→ **Data extracted from a collection**
----

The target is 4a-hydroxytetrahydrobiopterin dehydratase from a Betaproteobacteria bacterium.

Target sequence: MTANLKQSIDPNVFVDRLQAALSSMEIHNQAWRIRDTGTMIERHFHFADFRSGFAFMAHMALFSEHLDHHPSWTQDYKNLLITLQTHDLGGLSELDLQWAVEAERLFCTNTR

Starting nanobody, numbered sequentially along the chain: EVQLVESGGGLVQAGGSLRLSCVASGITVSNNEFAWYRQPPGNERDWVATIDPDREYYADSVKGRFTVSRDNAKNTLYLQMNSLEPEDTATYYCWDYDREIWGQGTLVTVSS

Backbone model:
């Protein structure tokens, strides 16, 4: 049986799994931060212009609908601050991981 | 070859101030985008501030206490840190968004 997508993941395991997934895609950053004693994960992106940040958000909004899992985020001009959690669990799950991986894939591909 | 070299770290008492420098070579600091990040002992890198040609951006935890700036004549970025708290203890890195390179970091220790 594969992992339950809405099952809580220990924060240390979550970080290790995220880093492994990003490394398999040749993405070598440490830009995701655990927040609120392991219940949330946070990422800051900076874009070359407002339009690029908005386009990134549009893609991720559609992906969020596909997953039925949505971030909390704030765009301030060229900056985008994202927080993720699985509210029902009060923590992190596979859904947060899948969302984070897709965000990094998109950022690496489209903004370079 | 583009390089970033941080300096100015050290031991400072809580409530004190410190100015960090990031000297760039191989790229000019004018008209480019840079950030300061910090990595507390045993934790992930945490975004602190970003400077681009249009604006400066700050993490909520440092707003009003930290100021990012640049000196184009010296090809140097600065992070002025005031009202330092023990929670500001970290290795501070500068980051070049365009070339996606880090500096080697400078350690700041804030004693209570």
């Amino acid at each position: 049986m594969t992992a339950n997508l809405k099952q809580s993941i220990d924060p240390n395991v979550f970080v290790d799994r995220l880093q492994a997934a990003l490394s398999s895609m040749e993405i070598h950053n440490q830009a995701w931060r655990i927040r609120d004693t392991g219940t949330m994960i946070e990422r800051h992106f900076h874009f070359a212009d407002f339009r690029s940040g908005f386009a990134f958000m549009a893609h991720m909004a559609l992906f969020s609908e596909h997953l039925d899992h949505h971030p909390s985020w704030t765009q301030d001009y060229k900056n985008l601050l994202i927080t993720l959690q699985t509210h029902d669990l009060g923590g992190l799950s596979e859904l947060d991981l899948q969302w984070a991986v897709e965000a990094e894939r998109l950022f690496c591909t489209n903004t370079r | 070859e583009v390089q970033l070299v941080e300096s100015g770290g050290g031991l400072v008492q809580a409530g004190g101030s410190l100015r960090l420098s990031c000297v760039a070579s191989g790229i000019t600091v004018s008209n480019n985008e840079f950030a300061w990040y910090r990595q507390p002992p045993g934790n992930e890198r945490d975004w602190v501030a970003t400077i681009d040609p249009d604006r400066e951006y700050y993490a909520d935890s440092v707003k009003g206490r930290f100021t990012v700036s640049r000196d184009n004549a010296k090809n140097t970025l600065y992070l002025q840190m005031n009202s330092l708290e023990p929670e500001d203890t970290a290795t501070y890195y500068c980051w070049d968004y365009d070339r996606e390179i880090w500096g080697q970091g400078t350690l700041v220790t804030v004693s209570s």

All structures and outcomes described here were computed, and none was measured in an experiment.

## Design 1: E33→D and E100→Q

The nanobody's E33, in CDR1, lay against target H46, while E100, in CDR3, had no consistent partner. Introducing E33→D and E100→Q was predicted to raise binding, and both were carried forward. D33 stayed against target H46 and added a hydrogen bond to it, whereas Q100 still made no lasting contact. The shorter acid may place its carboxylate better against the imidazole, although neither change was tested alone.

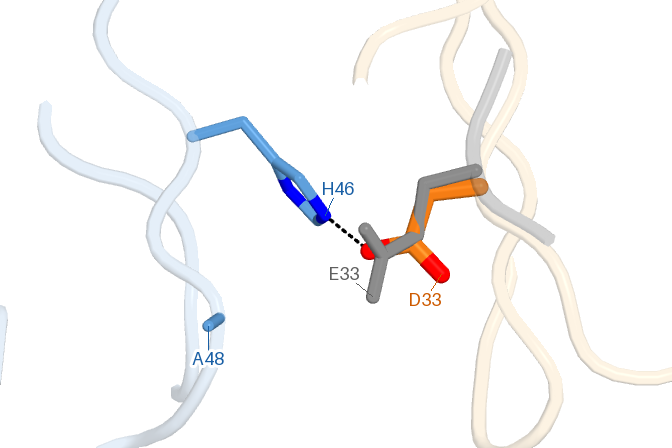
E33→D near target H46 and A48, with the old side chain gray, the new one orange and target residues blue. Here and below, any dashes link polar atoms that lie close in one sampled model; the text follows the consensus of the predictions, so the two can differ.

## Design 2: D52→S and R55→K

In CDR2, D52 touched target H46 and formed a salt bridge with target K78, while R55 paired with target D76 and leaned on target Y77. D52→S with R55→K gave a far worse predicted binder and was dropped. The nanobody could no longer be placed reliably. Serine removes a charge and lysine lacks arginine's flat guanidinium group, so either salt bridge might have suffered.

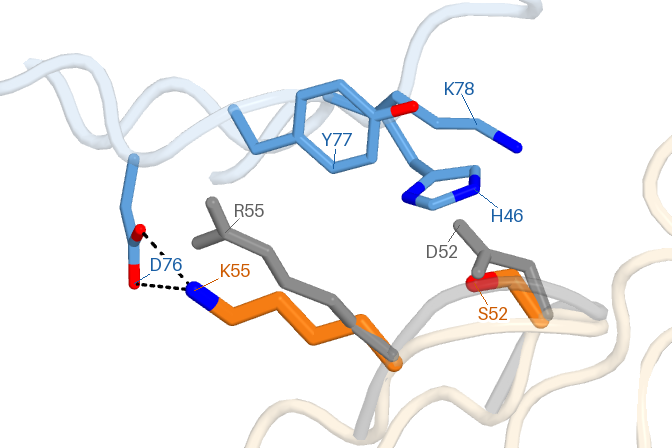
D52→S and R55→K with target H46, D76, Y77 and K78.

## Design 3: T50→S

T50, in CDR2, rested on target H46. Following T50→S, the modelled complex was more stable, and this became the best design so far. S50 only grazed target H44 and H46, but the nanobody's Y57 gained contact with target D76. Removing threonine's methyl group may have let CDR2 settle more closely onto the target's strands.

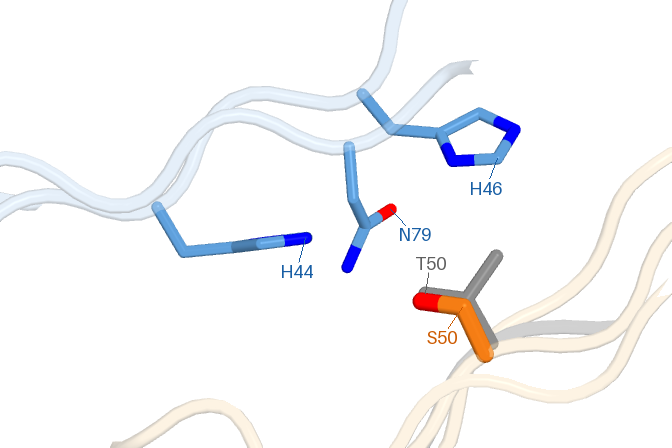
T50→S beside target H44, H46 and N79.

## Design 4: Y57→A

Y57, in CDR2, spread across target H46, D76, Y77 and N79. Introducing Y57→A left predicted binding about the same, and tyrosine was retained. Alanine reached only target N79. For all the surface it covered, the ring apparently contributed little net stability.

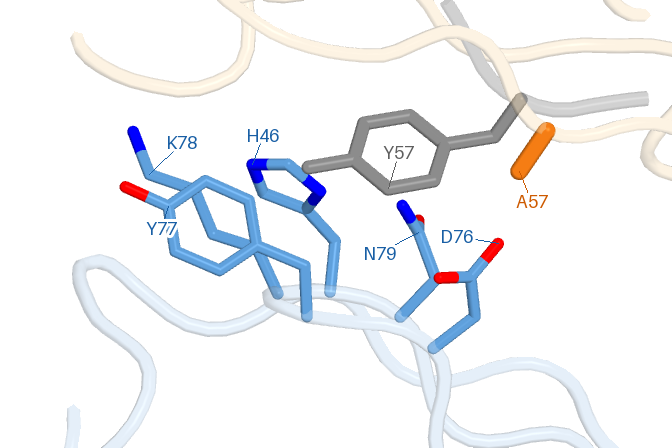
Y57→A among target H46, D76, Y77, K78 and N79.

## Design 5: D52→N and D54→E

----

Copy the records word for word, leaving no picture in the copy.

→ **COMPLETED TASK**
The target is 4a-hydroxytetrahydrobiopterin dehydratase from a Betaproteobacteria bacterium.

Target sequence: MTANLKQSIDPNVFVDRLQAALSSMEIHNQAWRIRDTGTMIERHFHFADFRSGFAFMAHMALFSEHLDHHPSWTQDYKNLLITLQTHDLGGLSELDLQWAVEAERLFCTNTR

Starting nanobody, numbered sequentially along the chain: EVQLVESGGGLVQAGGSLRLSCVASGITVSNNEFAWYRQPPGNERDWVATIDPDREYYADSVKGRFTVSRDNAKNTLYLQMNSLEPEDTATYYCWDYDREIWGQGTLVTVSS

Backbone model:
């Protein structure tokens, strides 16, 4: 049986799994931060212009609908601050991981 | 070859101030985008501030206490840190968004 997508993941395991997934895609950053004693994960992106940040958000909004899992985020001009959690669990799950991986894939591909 | 070299770290008492420098070579600091990040002992890198040609951006935890700036004549970025708290203890890195390179970091220790 594969992992339950809405099952809580220990924060240390979550970080290790995220880093492994990003490394398999040749993405070598440490830009995701655990927040609120392991219940949330946070990422800051900076874009070359407002339009690029908005386009990134549009893609991720559609992906969020596909997953039925949505971030909390704030765009301030060229900056985008994202927080993720699985509210029902009060923590992190596979859904947060899948969302984070897709965000990094998109950022690496489209903004370079 | 583009390089970033941080300096100015050290031991400072809580409530004190410190100015960090990031000297760039191989790229000019004018008209480019840079950030300061910090990595507390045993934790992930945490975004602190970003400077681009249009604006400066700050993490909520440092707003009003930290100021990012640049000196184009010296090809140097600065992070002025005031009202330092023990929670500001970290290795501070500068980051070049365009070339996606880090500096080697400078350690700041804030004693209570």
């Amino acid at each position: 049986m594969t992992a339950n997508l809405k099952q809580s993941i220990d924060p240390n395991v979550f970080v290790d799994r995220l880093q492994a997934a990003l490394s398999s895609m040749e993405i070598h950053n440490q830009a995701w931060r655990i927040r609120d004693t392991g219940t949330m994960i946070e990422r800051h992106f900076h874009f070359a212009d407002f339009r690029s940040g908005f386009a990134f958000m549009a893609h991720m909004a559609l992906f969020s609908e596909h997953l039925d899992h949505h971030p909390s985020w704030t765009q301030d001009y060229k900056n985008l601050l994202i927080t993720l959690q699985t509210h029902d669990l009060g923590g992190l799950s596979e859904l947060d991981l899948q969302w984070a991986v897709e965000a990094e894939r998109l950022f690496c591909t489209n903004t370079r | 070859e583009v390089q970033l070299v941080e300096s100015g770290g050290g031991l400072v008492q809580a409530g004190g101030s410190l100015r960090l420098s990031c000297v760039a070579s191989g790229i000019t600091v004018s008209n480019n985008e840079f950030a300061w990040y910090r990595q507390p002992p045993g934790n992930e890198r945490d975004w602190v501030a970003t400077i681009d040609p249009d604006r400066e951006y700050y993490a909520d935890s440092v707003k009003g206490r930290f100021t990012v700036s640049r000196d184009n004549a010296k090809n140097t970025l600065y992070l002025q840190m005031n009202s330092l708290e023990p929670e500001d203890t970290a290795t501070y890195y500068c980051w070049d968004y365009d070339r996606e390179i880090w500096g080697q970091g400078t350690l700041v220790t804030v004693s209570s």

All structures and outcomes described here were computed, and none was measured in an experiment.

## Design 1: E33→D and E100→Q

The nanobody's E33, in CDR1, lay against target H46, while E100, in CDR3, had no consistent partner. Introducing E33→D and E100→Q was predicted to raise binding, and both were carried forward. D33 stayed against target H46 and added a hydrogen bond to it, whereas Q100 still made no lasting contact. The shorter acid may place its carboxylate better against the imidazole, although neither change was tested alone.

E33→D near target H46 and A48, with the old side chain gray, the new one orange and target residues blue. Here and below, any dashes link polar atoms that lie close in one sampled model; the text follows the consensus of the predictions, so the two can differ.

## Design 2: D52→S and R55→K

In CDR2, D52 touched target H46 and formed a salt bridge with target K78, while R55 paired with target D76 and leaned on target Y77. D52→S with R55→K gave a far worse predicted binder and was dropped. The nanobody could no longer be placed reliably. Serine removes a charge and lysine lacks arginine's flat guanidinium group, so either salt bridge might have suffered.

D52→S and R55→K with target H46, D76, Y77 and K78.

## Design 3: T50→S

T50, in CDR2, rested on target H46. Following T50→S, the modelled complex was more stable, and this became the best design so far. S50 only grazed target H44 and H46, but the nanobody's Y57 gained contact with target D76. Removing threonine's methyl group may have let CDR2 settle more closely onto the target's strands.

T50→S beside target H44, H46 and N79.

## Design 4: Y57→A

Y57, in CDR2, spread across target H46, D76, Y77 and N79. Introducing Y57→A left predicted binding about the same, and tyrosine was retained. Alanine reached only target N79. For all the surface it covered, the ring apparently contributed little net stability.

Y57→A among target H46, D76, Y77, K78 and N79.

## Design 5: D52→N and D54→E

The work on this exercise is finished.